Title: Collaborative Educational Applications for Underserved Children : Experiences from India
Date of defense: 2018-10-13
Opponent: Payal Arora
Reviewers: Netta Iivari, Laura Malinverni
Supervisor: Markku Turunen
As interactive technology permeates into the classroom environment, it promises potential educational benefits to children across the world. In the Global South, however, certain communities are largely left out. This includes children with developmental disabilities, who face several social and cognitive challenges. Technology provides them a safe, controlled, and predictable environment for therapeutic and learning interventions. Children from underprivileged backgrounds face several socio-economic challenges towards access to technology that caters to developing 21st century career skills. These skills include fluency in communicating in English, proficiency in computer and internet usage, and ability to work in culturally diverse teams.

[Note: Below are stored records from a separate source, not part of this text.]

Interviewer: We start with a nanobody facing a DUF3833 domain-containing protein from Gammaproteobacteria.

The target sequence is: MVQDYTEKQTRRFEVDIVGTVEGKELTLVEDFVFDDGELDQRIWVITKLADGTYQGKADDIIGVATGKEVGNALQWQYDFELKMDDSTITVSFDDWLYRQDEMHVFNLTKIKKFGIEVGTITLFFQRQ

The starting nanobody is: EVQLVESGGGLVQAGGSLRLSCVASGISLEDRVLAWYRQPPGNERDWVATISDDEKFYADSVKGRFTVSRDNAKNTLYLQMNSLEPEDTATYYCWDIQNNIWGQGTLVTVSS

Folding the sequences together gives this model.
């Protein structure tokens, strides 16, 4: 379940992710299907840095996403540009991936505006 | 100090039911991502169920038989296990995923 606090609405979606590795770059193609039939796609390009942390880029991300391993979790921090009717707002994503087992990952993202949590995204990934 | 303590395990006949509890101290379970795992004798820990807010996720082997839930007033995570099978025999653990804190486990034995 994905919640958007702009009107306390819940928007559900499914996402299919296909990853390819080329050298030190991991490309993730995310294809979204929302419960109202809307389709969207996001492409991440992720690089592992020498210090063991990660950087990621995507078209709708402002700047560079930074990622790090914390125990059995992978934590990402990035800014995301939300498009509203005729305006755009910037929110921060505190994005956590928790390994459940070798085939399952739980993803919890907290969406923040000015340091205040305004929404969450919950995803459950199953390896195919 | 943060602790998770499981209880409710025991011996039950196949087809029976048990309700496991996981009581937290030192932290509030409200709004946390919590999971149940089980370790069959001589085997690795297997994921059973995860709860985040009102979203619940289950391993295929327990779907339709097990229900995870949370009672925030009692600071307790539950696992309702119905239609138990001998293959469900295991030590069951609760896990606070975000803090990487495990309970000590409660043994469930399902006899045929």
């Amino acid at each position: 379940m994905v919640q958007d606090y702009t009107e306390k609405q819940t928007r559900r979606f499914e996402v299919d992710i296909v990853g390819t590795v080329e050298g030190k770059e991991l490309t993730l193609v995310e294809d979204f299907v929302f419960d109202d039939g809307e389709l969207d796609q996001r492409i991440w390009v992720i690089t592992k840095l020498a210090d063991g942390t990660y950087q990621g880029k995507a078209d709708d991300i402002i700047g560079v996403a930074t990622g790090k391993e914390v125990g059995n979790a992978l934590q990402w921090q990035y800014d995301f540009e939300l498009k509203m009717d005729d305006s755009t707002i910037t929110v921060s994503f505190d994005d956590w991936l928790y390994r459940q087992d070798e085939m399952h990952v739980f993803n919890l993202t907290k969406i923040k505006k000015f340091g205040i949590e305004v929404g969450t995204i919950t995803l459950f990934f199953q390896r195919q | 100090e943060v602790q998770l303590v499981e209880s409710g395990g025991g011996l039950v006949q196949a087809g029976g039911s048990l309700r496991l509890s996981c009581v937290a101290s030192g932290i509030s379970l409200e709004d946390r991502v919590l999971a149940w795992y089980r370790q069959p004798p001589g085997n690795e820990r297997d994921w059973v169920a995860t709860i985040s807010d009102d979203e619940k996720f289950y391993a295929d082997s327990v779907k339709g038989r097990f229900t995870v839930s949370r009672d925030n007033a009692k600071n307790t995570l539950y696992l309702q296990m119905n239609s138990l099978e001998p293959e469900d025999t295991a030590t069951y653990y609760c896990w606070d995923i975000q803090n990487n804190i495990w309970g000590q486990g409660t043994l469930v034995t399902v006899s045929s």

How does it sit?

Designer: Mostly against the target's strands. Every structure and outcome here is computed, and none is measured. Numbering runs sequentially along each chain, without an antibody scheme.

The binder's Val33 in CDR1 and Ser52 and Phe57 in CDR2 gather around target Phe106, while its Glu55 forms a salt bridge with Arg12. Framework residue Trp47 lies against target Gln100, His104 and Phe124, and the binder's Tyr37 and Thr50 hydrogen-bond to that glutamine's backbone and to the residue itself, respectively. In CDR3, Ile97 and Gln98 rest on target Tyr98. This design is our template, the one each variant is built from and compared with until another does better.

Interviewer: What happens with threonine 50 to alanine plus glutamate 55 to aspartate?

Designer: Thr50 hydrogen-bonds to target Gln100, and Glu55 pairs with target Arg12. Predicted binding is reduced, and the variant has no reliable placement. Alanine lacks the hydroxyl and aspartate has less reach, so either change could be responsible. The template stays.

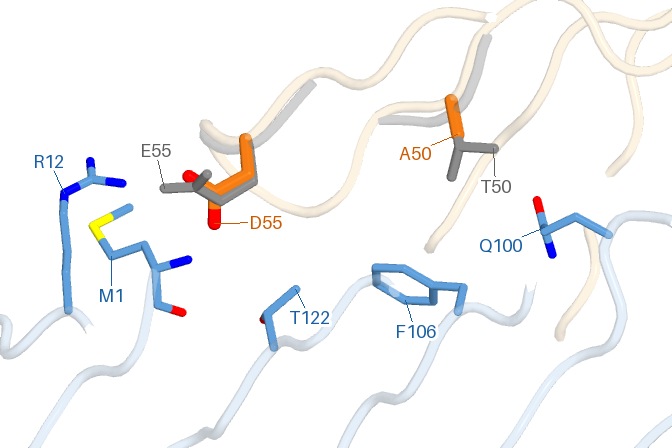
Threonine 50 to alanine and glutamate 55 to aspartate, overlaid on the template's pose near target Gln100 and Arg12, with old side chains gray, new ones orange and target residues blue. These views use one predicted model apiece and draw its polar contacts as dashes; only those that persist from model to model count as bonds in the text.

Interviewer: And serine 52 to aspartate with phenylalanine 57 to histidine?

In this research, culturally appropriate gesture-based applications were designed, developed, and evaluated for children with developmental disabilities, at two centers of an NGO in New Delhi, called Tamana. The applications focused on social and life skills, where children with little verbal skills could use hand gestures, like pointing, to participate in collaborative tasks or practice buying groceries from a local store. Cross-cultural online collaboration using conversational English was explored with underprivileged children at another NGO in New Delhi, called Deepalaya. The children, who had little technology experience, used a web-based application with a Finnish partner to solve a navigational task. Overall, the outcome of this research is a set of guidelines for designing, developing, introducing, and evaluating technology for underserved children in India.